Exercise prompt - Beginning with the first line below, please restate each line exactly, down to and including the line containing "Predicted starting complex, target".

Given records -

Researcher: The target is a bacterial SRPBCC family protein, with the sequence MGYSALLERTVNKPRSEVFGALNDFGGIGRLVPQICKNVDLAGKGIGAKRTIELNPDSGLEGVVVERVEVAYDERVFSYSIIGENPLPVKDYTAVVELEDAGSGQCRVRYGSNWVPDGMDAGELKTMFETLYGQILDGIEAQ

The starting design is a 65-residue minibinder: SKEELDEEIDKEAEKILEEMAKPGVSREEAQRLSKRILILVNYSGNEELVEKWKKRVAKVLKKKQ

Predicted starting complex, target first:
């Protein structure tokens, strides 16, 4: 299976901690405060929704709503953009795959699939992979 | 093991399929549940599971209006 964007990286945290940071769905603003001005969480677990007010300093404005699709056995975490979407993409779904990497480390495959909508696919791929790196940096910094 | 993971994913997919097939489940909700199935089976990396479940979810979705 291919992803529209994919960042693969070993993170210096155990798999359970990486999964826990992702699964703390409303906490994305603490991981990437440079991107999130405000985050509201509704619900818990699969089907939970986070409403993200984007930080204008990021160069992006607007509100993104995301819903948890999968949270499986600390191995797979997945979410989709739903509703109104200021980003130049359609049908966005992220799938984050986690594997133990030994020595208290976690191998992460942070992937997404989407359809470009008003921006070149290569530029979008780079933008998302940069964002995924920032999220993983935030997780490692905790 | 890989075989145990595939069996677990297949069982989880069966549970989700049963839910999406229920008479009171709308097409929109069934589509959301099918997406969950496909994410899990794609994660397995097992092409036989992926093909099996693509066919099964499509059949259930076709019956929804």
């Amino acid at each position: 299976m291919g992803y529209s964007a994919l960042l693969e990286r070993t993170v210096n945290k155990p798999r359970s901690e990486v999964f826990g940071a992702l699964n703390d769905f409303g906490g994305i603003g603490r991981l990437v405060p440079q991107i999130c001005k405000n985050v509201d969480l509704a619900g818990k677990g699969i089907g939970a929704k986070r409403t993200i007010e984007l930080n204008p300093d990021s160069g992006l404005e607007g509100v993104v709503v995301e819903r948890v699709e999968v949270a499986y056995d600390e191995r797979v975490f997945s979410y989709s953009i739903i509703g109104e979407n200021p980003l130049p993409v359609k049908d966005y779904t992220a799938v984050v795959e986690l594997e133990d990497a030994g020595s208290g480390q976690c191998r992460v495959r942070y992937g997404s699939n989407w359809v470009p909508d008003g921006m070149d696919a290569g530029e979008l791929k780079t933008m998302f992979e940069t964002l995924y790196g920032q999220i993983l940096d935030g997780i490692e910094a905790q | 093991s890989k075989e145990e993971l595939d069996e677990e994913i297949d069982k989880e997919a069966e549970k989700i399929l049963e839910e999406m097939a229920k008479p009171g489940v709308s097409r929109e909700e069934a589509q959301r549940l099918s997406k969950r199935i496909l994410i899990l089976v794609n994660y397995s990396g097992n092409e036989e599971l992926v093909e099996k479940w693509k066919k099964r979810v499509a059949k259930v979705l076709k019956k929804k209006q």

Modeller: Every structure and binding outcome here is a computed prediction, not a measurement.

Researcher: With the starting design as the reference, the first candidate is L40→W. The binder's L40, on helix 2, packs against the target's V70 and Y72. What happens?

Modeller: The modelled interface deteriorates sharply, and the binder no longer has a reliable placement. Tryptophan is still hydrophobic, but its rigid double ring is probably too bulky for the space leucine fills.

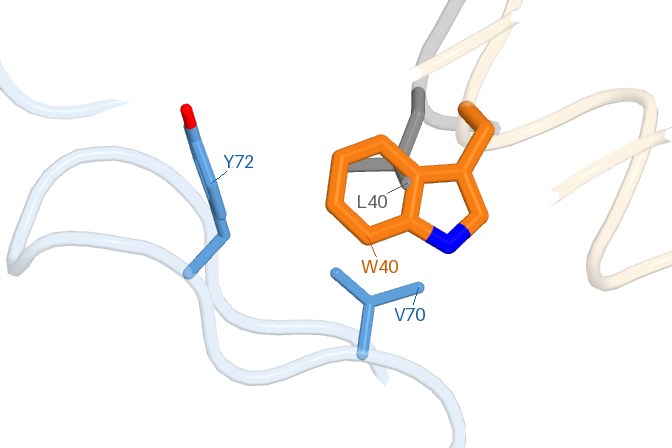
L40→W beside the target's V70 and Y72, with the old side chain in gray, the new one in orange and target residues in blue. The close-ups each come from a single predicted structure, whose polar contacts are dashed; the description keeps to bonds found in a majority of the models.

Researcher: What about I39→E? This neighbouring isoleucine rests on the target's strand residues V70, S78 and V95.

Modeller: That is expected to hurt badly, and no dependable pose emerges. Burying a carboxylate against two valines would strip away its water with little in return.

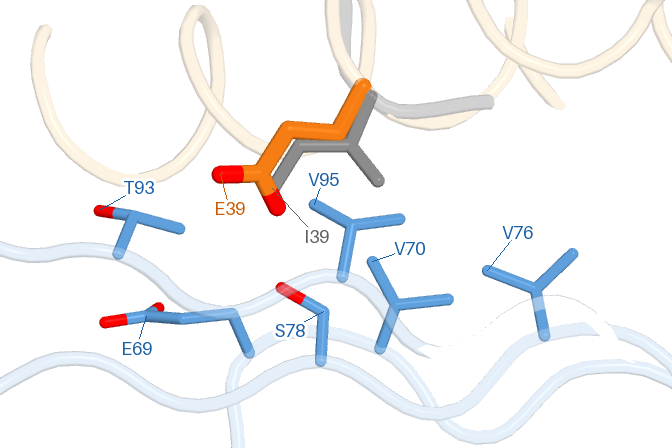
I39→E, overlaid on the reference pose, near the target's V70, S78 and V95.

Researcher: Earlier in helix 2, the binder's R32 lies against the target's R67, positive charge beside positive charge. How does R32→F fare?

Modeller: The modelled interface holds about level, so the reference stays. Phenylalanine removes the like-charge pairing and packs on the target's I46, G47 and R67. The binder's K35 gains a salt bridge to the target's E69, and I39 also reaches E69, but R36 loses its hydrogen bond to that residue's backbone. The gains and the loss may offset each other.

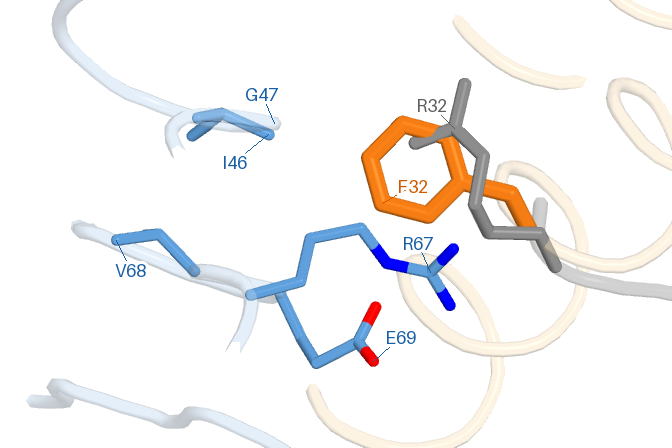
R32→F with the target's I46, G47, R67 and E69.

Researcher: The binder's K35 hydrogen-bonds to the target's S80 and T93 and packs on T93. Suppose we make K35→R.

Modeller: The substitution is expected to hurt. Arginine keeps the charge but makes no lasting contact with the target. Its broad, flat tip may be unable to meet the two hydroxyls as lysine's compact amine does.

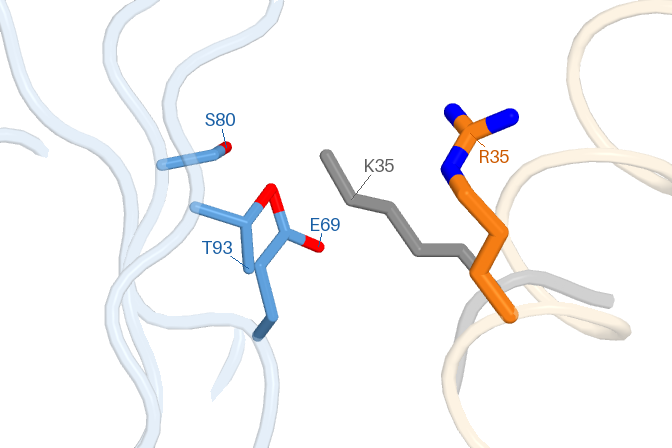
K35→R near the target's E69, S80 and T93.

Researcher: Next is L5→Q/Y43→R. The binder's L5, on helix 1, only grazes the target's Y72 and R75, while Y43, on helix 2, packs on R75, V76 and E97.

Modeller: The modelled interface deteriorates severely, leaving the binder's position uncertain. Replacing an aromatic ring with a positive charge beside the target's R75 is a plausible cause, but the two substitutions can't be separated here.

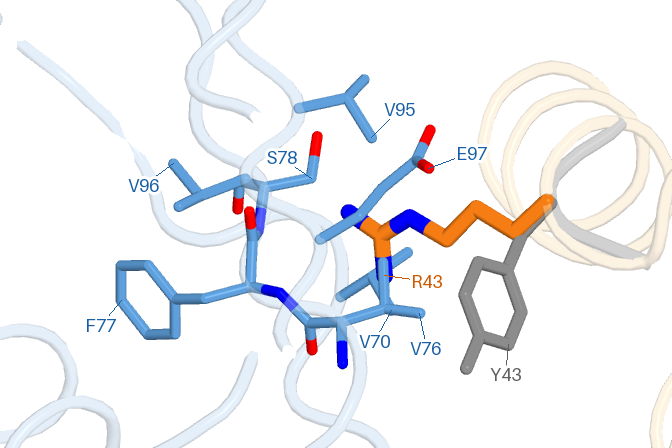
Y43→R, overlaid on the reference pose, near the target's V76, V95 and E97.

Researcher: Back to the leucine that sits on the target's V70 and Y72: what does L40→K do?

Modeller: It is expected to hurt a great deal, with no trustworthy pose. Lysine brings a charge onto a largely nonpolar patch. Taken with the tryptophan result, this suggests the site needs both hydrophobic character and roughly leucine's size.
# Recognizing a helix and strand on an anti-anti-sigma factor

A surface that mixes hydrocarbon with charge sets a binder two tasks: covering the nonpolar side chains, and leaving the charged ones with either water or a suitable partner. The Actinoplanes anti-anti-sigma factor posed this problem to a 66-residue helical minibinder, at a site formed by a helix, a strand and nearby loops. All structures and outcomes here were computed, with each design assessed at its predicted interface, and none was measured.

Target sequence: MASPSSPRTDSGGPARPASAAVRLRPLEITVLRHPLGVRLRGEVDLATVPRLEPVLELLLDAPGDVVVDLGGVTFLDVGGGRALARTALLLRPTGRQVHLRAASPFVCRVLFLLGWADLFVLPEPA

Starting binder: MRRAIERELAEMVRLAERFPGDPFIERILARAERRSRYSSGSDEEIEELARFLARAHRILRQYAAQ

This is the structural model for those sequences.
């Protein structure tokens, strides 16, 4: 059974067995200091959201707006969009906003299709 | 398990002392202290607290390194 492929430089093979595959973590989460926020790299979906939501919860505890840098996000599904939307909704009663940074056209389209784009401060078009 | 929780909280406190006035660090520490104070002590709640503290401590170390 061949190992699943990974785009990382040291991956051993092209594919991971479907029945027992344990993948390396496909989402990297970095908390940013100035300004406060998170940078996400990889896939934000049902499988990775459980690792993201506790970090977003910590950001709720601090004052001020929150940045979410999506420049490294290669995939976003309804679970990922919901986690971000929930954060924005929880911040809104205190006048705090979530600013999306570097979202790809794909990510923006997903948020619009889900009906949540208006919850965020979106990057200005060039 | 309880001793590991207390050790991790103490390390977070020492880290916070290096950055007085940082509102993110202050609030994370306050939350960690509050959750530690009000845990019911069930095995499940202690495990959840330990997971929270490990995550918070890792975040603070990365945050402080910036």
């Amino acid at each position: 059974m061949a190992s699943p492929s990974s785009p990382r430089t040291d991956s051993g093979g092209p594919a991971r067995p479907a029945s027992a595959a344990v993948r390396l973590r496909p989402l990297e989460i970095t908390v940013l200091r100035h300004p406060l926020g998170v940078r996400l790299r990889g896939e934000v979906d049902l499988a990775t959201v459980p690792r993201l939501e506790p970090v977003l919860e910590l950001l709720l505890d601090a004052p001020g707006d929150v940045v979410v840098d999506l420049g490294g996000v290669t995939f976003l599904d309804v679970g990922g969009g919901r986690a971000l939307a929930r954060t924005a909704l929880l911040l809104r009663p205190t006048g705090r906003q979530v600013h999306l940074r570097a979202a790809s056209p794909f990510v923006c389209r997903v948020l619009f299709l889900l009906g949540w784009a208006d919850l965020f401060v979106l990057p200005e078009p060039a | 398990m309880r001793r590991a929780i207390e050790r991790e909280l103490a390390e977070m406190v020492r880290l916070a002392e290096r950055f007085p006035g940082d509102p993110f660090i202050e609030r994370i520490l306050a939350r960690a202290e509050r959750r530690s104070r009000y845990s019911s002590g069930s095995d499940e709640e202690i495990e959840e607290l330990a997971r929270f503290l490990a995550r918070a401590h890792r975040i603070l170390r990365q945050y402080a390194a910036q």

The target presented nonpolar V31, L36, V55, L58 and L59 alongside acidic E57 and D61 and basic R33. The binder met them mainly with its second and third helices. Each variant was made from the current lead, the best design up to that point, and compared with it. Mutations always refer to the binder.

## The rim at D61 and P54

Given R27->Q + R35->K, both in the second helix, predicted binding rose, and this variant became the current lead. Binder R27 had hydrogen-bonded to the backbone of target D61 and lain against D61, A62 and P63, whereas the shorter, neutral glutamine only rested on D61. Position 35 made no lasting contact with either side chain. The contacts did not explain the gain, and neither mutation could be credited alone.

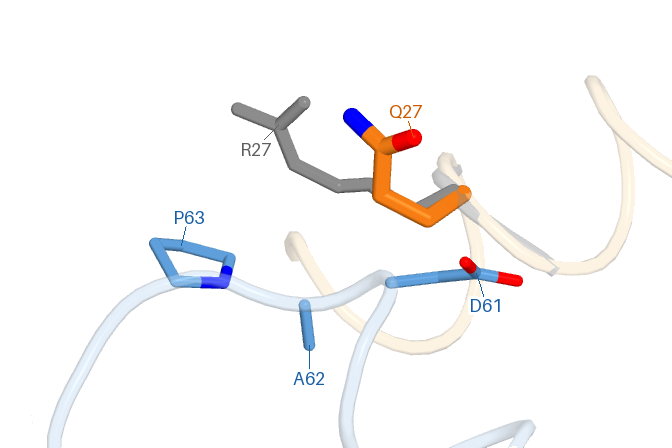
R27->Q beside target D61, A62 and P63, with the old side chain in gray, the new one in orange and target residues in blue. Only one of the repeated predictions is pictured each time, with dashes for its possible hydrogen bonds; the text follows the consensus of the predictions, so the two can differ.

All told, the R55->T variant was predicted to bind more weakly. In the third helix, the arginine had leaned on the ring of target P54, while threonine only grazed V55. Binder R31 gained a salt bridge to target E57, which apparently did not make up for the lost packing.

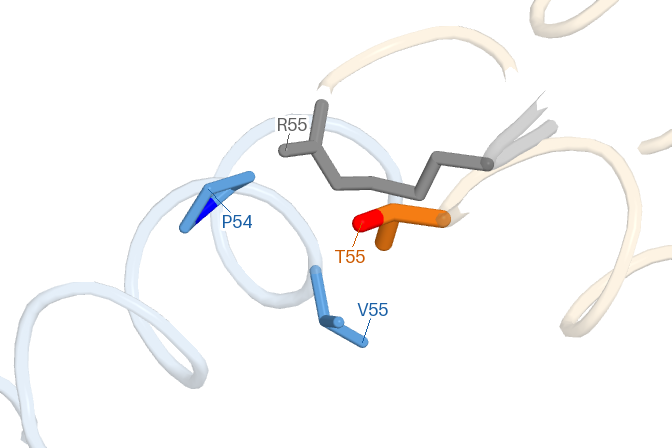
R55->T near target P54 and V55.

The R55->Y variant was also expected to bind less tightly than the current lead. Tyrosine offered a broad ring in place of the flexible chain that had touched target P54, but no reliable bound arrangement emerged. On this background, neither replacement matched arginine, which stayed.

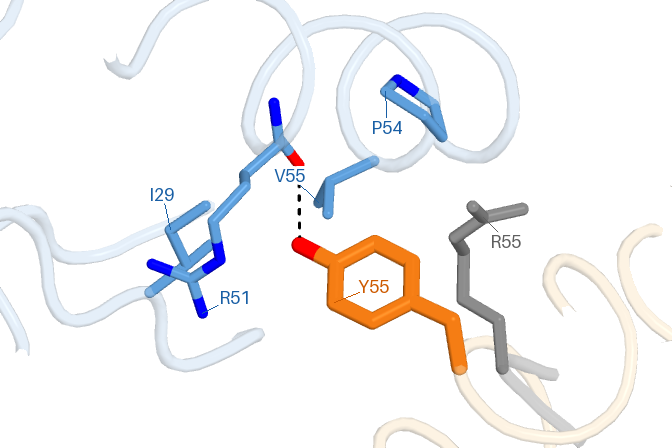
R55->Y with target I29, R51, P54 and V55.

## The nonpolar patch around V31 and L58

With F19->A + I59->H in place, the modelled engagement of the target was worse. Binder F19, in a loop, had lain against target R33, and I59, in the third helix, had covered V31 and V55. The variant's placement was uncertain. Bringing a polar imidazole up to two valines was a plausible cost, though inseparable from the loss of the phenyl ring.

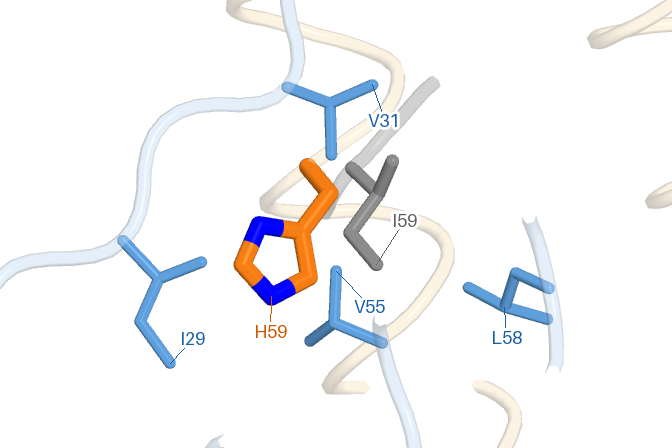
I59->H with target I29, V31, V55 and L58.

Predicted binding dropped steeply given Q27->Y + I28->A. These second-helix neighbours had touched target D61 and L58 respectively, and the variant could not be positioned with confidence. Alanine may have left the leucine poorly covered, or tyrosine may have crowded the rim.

Task answer -
Researcher: The target is a bacterial SRPBCC family protein, with the sequence MGYSALLERTVNKPRSEVFGALNDFGGIGRLVPQICKNVDLAGKGIGAKRTIELNPDSGLEGVVVERVEVAYDERVFSYSIIGENPLPVKDYTAVVELEDAGSGQCRVRYGSNWVPDGMDAGELKTMFETLYGQILDGIEAQ

The starting design is a 65-residue minibinder: SKEELDEEIDKEAEKILEEMAKPGVSREEAQRLSKRILILVNYSGNEELVEKWKKRVAKVLKKKQ

Predicted starting complex, target first:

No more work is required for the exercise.